FRANKFURT (Reuters) - Daimler's DAIGn.DE mytaxi said it will merge with British rival Hailo in an all-share deal, creating Europe's largest smartphone-based taxi-hailing business.
Unlike U.S.-based ride hailing start-up Uber [UBER.UL], which established itself to compete against taxi companies, the new company will operate using taxi firms.
It is the latest push by traditional carmakers to enter the taxi ride hailing services market dominated by Uber and other technology companies.
The companies declined to disclose financial terms.
“It’s a paper deal.
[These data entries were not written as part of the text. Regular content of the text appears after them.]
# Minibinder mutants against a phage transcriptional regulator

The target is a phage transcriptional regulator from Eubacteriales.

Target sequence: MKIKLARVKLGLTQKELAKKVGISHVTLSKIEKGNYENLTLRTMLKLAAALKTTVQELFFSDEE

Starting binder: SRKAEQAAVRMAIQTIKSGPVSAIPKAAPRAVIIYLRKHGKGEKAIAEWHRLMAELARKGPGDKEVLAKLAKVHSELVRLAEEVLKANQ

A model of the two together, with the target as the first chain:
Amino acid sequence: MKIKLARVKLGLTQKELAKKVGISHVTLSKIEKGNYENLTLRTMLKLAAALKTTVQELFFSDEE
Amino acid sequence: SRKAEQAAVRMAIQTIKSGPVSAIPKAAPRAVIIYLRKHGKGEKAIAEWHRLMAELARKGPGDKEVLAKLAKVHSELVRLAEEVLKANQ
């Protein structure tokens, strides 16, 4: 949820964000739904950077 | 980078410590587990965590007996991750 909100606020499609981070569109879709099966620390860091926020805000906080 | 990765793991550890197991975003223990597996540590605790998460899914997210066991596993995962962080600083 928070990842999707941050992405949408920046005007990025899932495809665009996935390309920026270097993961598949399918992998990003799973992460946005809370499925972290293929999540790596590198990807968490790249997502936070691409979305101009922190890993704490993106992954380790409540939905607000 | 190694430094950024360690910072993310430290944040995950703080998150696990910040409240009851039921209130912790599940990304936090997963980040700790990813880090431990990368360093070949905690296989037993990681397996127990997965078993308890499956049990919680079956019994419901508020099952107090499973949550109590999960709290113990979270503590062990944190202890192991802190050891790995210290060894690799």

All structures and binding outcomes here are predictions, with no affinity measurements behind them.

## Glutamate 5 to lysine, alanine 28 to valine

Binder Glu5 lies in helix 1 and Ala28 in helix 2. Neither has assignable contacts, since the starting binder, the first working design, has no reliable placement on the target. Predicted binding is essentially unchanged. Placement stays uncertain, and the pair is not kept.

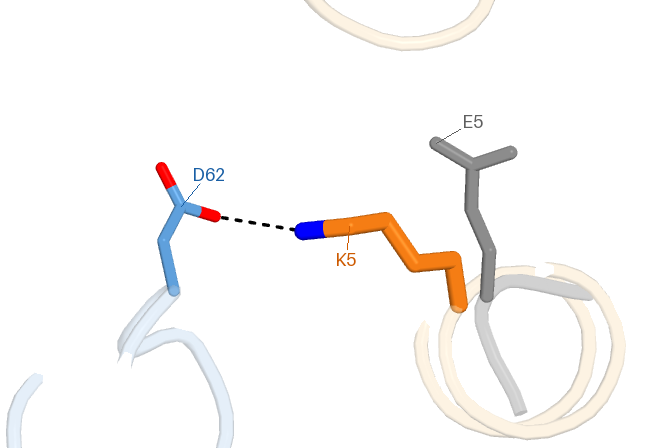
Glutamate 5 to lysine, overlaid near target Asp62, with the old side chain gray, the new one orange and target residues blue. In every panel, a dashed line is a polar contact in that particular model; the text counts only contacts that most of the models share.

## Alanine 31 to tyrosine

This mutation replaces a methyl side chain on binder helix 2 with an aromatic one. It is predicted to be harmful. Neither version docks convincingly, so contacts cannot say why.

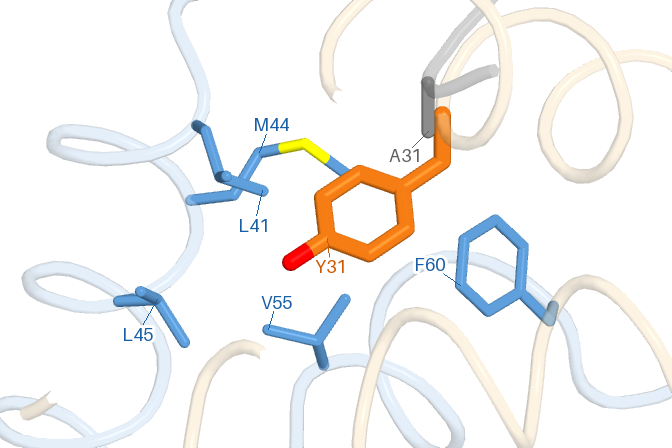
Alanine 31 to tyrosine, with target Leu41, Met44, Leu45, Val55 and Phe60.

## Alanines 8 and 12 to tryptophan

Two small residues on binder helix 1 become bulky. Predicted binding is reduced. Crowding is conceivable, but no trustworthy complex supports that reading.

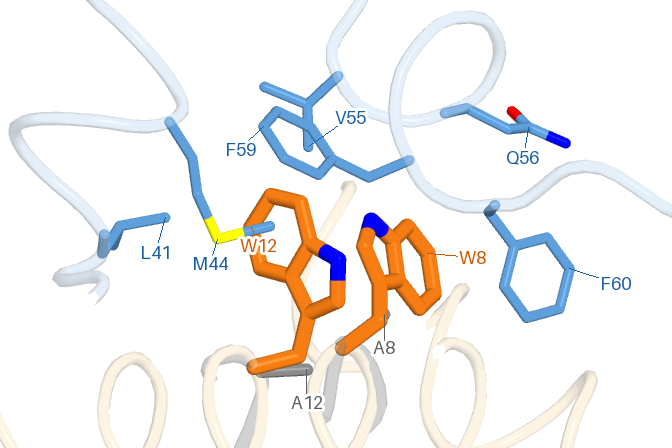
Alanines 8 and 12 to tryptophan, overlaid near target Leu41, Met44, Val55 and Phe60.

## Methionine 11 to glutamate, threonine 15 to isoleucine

Daimler will own 60 percent of the new entity and the stakeholders in Halio will own 40 percent,” said Halio CEO Andrew Pinnington, who will be chief executive of the combined company.
The merged entity, which will operate under the mytaxi brand, will have 70 million passengers and 100,000 registered taxi drivers in over 50 cities across nine countries in Europe, the companies said.
Hailo, which operates in Britain, Ireland and Spain, will combine with myTaxi, which is available in Austria, Germany, Italy, Poland, Portugal, Spain and Sweden.
The combined company will be headquartered in Hamburg, Germany.
MyTaxi founder Niclaus Mewes will take a seat on the supervisory board and in addition he will become managing director of Daimler Mobility Services GmbH.
Sky News was first to report the potential combination of MyTaxi and Hailo.